▶ **Exercise objective**: Return the full listing, so that each line matches the original exactly.

▶ **Data records**:
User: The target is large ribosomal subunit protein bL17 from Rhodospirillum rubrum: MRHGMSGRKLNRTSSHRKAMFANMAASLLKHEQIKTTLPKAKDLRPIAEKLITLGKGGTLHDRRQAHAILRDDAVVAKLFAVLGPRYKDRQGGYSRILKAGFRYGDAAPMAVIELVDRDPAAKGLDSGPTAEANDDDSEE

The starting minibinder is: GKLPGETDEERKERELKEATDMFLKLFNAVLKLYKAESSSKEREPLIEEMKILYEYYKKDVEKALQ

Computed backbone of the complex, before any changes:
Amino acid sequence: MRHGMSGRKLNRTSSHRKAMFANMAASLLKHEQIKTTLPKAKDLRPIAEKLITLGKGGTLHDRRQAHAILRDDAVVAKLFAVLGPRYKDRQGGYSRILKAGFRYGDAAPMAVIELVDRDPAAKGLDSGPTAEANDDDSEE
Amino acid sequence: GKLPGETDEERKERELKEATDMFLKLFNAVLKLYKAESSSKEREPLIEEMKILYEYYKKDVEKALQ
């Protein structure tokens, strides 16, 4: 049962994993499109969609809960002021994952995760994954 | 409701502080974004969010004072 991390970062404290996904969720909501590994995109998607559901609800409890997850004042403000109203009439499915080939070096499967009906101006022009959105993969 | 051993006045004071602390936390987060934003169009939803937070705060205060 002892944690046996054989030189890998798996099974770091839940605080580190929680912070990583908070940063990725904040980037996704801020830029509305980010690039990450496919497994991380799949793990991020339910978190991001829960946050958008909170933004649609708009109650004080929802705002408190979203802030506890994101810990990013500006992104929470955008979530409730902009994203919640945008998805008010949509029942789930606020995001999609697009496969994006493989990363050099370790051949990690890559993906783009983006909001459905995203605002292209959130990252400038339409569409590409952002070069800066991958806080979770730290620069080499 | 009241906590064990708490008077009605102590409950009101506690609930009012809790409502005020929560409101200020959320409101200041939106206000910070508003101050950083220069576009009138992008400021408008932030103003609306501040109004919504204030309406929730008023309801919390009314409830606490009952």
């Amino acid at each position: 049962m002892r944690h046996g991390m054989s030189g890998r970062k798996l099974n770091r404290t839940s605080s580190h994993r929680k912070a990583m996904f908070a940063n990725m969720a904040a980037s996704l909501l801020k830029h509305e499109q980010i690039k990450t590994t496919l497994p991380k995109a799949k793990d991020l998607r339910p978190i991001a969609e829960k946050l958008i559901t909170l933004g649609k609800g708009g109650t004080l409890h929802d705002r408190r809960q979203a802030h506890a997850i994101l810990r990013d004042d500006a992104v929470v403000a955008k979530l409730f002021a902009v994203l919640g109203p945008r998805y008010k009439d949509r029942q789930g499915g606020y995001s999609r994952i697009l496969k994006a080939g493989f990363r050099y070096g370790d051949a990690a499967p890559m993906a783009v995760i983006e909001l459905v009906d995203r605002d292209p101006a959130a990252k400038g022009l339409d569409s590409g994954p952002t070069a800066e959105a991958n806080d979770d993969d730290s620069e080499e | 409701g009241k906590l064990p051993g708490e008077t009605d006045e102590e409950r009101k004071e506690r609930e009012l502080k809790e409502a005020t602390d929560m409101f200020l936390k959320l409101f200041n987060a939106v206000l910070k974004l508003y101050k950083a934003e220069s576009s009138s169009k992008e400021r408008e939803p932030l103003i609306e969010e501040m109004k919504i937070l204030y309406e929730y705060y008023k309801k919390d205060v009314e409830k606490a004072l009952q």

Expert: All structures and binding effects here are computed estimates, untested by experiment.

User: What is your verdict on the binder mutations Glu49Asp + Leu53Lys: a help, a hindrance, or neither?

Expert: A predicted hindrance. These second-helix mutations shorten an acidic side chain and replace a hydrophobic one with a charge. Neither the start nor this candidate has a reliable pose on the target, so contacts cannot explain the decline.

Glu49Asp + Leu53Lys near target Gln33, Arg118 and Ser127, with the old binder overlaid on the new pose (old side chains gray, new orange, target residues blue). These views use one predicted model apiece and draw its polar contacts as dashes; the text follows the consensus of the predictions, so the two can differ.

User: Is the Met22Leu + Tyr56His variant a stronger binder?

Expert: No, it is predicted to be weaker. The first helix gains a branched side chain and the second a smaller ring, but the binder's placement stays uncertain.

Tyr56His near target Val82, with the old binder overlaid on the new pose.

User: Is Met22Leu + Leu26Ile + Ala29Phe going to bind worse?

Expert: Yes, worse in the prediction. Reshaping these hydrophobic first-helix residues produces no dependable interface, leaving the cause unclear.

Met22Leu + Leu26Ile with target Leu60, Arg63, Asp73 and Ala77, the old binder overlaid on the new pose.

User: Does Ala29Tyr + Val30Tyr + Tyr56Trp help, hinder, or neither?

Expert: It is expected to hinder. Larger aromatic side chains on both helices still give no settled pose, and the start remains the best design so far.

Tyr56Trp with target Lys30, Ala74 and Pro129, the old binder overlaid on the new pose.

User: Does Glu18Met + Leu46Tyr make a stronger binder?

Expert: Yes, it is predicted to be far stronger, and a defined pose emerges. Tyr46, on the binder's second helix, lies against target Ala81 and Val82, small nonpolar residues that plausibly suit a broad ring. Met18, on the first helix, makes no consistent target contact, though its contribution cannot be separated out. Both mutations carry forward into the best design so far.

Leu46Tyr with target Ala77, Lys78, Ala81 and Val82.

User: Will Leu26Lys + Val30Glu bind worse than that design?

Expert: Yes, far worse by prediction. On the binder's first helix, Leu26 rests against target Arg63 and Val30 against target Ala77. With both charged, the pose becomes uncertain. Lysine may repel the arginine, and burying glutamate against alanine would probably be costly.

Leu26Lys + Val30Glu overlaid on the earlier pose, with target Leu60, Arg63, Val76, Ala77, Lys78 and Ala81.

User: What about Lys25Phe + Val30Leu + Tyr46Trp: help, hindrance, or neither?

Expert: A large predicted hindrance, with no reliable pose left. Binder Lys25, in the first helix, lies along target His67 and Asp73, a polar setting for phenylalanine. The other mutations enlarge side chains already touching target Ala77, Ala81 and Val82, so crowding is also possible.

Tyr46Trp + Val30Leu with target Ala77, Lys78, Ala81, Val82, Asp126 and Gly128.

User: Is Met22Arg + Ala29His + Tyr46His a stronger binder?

▶ **Solution to the exercise**:
User: The target is large ribosomal subunit protein bL17 from Rhodospirillum rubrum: MRHGMSGRKLNRTSSHRKAMFANMAASLLKHEQIKTTLPKAKDLRPIAEKLITLGKGGTLHDRRQAHAILRDDAVVAKLFAVLGPRYKDRQGGYSRILKAGFRYGDAAPMAVIELVDRDPAAKGLDSGPTAEANDDDSEE

The starting minibinder is: GKLPGETDEERKERELKEATDMFLKLFNAVLKLYKAESSSKEREPLIEEMKILYEYYKKDVEKALQ

Computed backbone of the complex, before any changes:
Amino acid sequence: MRHGMSGRKLNRTSSHRKAMFANMAASLLKHEQIKTTLPKAKDLRPIAEKLITLGKGGTLHDRRQAHAILRDDAVVAKLFAVLGPRYKDRQGGYSRILKAGFRYGDAAPMAVIELVDRDPAAKGLDSGPTAEANDDDSEE
Amino acid sequence: GKLPGETDEERKERELKEATDMFLKLFNAVLKLYKAESSSKEREPLIEEMKILYEYYKKDVEKALQ
């Protein structure tokens, strides 16, 4: 049962994993499109969609809960002021994952995760994954 | 409701502080974004969010004072 991390970062404290996904969720909501590994995109998607559901609800409890997850004042403000109203009439499915080939070096499967009906101006022009959105993969 | 051993006045004071602390936390987060934003169009939803937070705060205060 002892944690046996054989030189890998798996099974770091839940605080580190929680912070990583908070940063990725904040980037996704801020830029509305980010690039990450496919497994991380799949793990991020339910978190991001829960946050958008909170933004649609708009109650004080929802705002408190979203802030506890994101810990990013500006992104929470955008979530409730902009994203919640945008998805008010949509029942789930606020995001999609697009496969994006493989990363050099370790051949990690890559993906783009983006909001459905995203605002292209959130990252400038339409569409590409952002070069800066991958806080979770730290620069080499 | 009241906590064990708490008077009605102590409950009101506690609930009012809790409502005020929560409101200020959320409101200041939106206000910070508003101050950083220069576009009138992008400021408008932030103003609306501040109004919504204030309406929730008023309801919390009314409830606490009952």
């Amino acid at each position: 049962m002892r944690h046996g991390m054989s030189g890998r970062k798996l099974n770091r404290t839940s605080s580190h994993r929680k912070a990583m996904f908070a940063n990725m969720a904040a980037s996704l909501l801020k830029h509305e499109q980010i690039k990450t590994t496919l497994p991380k995109a799949k793990d991020l998607r339910p978190i991001a969609e829960k946050l958008i559901t909170l933004g649609k609800g708009g109650t004080l409890h929802d705002r408190r809960q979203a802030h506890a997850i994101l810990r990013d004042d500006a992104v929470v403000a955008k979530l409730f002021a902009v994203l919640g109203p945008r998805y008010k009439d949509r029942q789930g499915g606020y995001s999609r994952i697009l496969k994006a080939g493989f990363r050099y070096g370790d051949a990690a499967p890559m993906a783009v995760i983006e909001l459905v009906d995203r605002d292209p101006a959130a990252k400038g022009l339409d569409s590409g994954p952002t070069a800066e959105a991958n806080d979770d993969d730290s620069e080499e | 409701g009241k906590l064990p051993g708490e008077t009605d006045e102590e409950r009101k004071e506690r609930e009012l502080k809790e409502a005020t602390d929560m409101f200020l936390k959320l409101f200041n987060a939106v206000l910070k974004l508003y101050k950083a934003e220069s576009s009138s169009k992008e400021r408008e939803p932030l103003i609306e969010e501040m109004k919504i937070l204030y309406e929730y705060y008023k309801k919390d205060v009314e409830k606490a004072l009952q």

Expert: All structures and binding effects here are computed estimates, untested by experiment.

User: What is your verdict on the binder mutations Glu49Asp + Leu53Lys: a help, a hindrance, or neither?

Expert: A predicted hindrance. These second-helix mutations shorten an acidic side chain and replace a hydrophobic one with a charge. Neither the start nor this candidate has a reliable pose on the target, so contacts cannot explain the decline.

Glu49Asp + Leu53Lys near target Gln33, Arg118 and Ser127, with the old binder overlaid on the new pose (old side chains gray, new orange, target residues blue). These views use one predicted model apiece and draw its polar contacts as dashes; the text follows the consensus of the predictions, so the two can differ.

User: Is the Met22Leu + Tyr56His variant a stronger binder?

Expert: No, it is predicted to be weaker. The first helix gains a branched side chain and the second a smaller ring, but the binder's placement stays uncertain.

Tyr56His near target Val82, with the old binder overlaid on the new pose.

User: Is Met22Leu + Leu26Ile + Ala29Phe going to bind worse?

Expert: Yes, worse in the prediction. Reshaping these hydrophobic first-helix residues produces no dependable interface, leaving the cause unclear.

Met22Leu + Leu26Ile with target Leu60, Arg63, Asp73 and Ala77, the old binder overlaid on the new pose.

User: Does Ala29Tyr + Val30Tyr + Tyr56Trp help, hinder, or neither?

Expert: It is expected to hinder. Larger aromatic side chains on both helices still give no settled pose, and the start remains the best design so far.

Tyr56Trp with target Lys30, Ala74 and Pro129, the old binder overlaid on the new pose.

User: Does Glu18Met + Leu46Tyr make a stronger binder?

Expert: Yes, it is predicted to be far stronger, and a defined pose emerges. Tyr46, on the binder's second helix, lies against target Ala81 and Val82, small nonpolar residues that plausibly suit a broad ring. Met18, on the first helix, makes no consistent target contact, though its contribution cannot be separated out. Both mutations carry forward into the best design so far.

Leu46Tyr with target Ala77, Lys78, Ala81 and Val82.

User: Will Leu26Lys + Val30Glu bind worse than that design?

Expert: Yes, far worse by prediction. On the binder's first helix, Leu26 rests against target Arg63 and Val30 against target Ala77. With both charged, the pose becomes uncertain. Lysine may repel the arginine, and burying glutamate against alanine would probably be costly.

Leu26Lys + Val30Glu overlaid on the earlier pose, with target Leu60, Arg63, Val76, Ala77, Lys78 and Ala81.

User: What about Lys25Phe + Val30Leu + Tyr46Trp: help, hindrance, or neither?

Expert: A large predicted hindrance, with no reliable pose left. Binder Lys25, in the first helix, lies along target His67 and Asp73, a polar setting for phenylalanine. The other mutations enlarge side chains already touching target Ala77, Ala81 and Val82, so crowding is also possible.

Tyr46Trp + Val30Leu with target Ala77, Lys78, Ala81, Val82, Asp126 and Gly128.

User: Is Met22Arg + Ala29His + Tyr46His a stronger binder?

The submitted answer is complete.